Dix jours après notre première rencontre, je retrouve Betty, qui vit avec sa famille sur le camp Dahomey, à Delmas. Elle raconte son quotidien et ses préoccupations, entre sa vie de maman et les quelques distractions qu’elle s’octroie puis m’invite à visiter sa maison, fissurée par le séisme, tout près du camp.

Quand je rencontre Betty en ce lundi après-midi, elle m’accueille avec son beau sourire, mais avoue au bout de quelques minutes: « Je me sens stressée en ce moment ». Peut-être est-ce parce la nuit d’avant, une secousse de 4,7 est venue réveiller sa famille et ses voisins, alors que tout le monde dormait, sur le coup des 4 heures du matin… « Il y des gens qui disent que c’est la fin du monde… Mais je leur réponds que si c’était la fin du monde on ne serait plus là… », dit-elle en souriant. « Moi je garde l’espoir ! »

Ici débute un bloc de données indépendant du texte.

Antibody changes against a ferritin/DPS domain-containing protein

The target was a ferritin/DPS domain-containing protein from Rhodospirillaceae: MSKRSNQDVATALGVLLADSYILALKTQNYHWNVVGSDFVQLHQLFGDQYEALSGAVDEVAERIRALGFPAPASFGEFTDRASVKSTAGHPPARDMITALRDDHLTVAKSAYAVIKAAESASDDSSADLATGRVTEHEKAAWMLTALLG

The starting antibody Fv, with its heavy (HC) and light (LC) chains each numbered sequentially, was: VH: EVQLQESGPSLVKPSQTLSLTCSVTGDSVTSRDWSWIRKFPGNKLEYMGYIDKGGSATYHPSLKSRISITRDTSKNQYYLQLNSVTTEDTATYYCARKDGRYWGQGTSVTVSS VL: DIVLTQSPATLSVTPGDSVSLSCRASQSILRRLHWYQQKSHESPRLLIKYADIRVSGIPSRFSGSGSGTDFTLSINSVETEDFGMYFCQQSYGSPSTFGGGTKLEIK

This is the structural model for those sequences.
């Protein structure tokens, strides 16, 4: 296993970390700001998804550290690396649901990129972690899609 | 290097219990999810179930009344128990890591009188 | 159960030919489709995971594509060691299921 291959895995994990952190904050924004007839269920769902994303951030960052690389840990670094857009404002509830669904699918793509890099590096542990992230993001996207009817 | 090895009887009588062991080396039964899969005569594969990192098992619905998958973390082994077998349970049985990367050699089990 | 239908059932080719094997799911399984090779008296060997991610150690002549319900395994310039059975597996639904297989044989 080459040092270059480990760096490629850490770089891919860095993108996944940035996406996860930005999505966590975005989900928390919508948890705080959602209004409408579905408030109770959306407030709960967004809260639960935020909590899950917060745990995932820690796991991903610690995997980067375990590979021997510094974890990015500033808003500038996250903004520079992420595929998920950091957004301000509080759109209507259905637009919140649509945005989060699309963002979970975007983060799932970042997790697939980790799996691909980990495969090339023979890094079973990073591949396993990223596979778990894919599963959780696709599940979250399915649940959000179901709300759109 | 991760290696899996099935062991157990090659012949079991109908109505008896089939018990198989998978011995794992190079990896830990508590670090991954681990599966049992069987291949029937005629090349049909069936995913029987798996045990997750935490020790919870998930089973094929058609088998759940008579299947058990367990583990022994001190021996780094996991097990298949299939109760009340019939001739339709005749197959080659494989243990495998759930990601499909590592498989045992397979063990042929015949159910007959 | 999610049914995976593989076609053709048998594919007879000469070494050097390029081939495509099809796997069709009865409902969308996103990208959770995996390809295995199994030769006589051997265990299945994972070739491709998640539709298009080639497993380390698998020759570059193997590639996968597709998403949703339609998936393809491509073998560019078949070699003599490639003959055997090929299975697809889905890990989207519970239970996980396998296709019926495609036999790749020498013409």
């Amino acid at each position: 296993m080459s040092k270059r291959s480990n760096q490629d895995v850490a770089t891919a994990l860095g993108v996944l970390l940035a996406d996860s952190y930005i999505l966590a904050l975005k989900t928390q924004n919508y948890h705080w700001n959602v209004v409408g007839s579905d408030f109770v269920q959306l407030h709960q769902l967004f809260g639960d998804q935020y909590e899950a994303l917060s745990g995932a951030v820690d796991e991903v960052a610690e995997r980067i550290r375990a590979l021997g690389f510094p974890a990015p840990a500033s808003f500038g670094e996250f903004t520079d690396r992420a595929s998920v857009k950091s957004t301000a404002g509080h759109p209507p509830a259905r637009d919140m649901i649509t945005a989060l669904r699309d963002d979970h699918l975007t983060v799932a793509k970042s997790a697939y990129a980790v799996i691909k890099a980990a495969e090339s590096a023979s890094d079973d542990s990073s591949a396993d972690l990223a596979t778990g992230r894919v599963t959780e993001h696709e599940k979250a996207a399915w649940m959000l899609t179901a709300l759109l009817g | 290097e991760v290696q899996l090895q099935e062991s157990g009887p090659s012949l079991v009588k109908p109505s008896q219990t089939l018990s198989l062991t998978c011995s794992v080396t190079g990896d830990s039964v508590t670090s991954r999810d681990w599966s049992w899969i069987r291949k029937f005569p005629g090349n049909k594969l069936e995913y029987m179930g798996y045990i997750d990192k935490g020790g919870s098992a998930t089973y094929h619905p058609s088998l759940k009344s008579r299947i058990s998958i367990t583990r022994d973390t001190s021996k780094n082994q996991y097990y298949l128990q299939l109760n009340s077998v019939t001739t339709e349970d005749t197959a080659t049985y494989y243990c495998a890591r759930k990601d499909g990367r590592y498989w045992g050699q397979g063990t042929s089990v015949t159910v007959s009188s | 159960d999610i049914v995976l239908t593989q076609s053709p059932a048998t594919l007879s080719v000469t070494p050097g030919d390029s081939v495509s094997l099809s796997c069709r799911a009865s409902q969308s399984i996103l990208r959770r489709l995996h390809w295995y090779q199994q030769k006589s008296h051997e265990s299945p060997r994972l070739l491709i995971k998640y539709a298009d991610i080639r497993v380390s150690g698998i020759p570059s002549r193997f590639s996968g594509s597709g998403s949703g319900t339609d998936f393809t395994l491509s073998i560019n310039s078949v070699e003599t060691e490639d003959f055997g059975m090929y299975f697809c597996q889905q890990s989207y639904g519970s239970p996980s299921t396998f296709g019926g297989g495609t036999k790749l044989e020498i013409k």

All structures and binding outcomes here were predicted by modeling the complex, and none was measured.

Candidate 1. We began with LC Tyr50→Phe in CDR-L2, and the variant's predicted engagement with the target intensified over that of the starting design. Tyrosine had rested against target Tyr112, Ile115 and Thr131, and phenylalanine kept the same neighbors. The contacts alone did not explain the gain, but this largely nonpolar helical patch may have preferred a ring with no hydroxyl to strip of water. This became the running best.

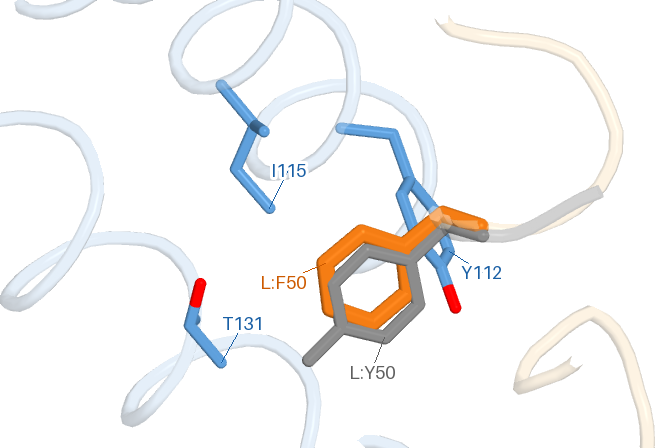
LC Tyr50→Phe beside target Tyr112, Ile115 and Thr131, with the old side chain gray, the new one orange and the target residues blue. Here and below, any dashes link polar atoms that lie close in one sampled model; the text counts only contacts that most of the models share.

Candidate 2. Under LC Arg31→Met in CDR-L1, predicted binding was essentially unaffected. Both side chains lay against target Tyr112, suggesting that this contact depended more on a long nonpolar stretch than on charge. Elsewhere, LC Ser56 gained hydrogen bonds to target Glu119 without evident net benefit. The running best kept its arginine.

On se retrouve bientôt sous sa tente, avec un peu d’intimité pour parler de tout et de rien, de sa vie ici sur le camp, de ses enfants, de ses occupations : « On n’a pas de boulot, alors on s’occupe comme on peut… » Betty a pu sauver un ordinateur dans sa maison et l’utilise pour regarder des DVD avec ses enfants. « Avec cinq ou six familles voisines on se cotise pour acheter du gaz pour la génératrice qui nous donne de l’électricité. Ca nous permet de regarder la télé par exemple… », raconte la jeune femme, qui sort alors 4 ou 5 films haïtiens, d’une petite table qui meuble sa tente. « Ce sont des films plutôt romantiques, des histoires d’amours». Son pêché mignon…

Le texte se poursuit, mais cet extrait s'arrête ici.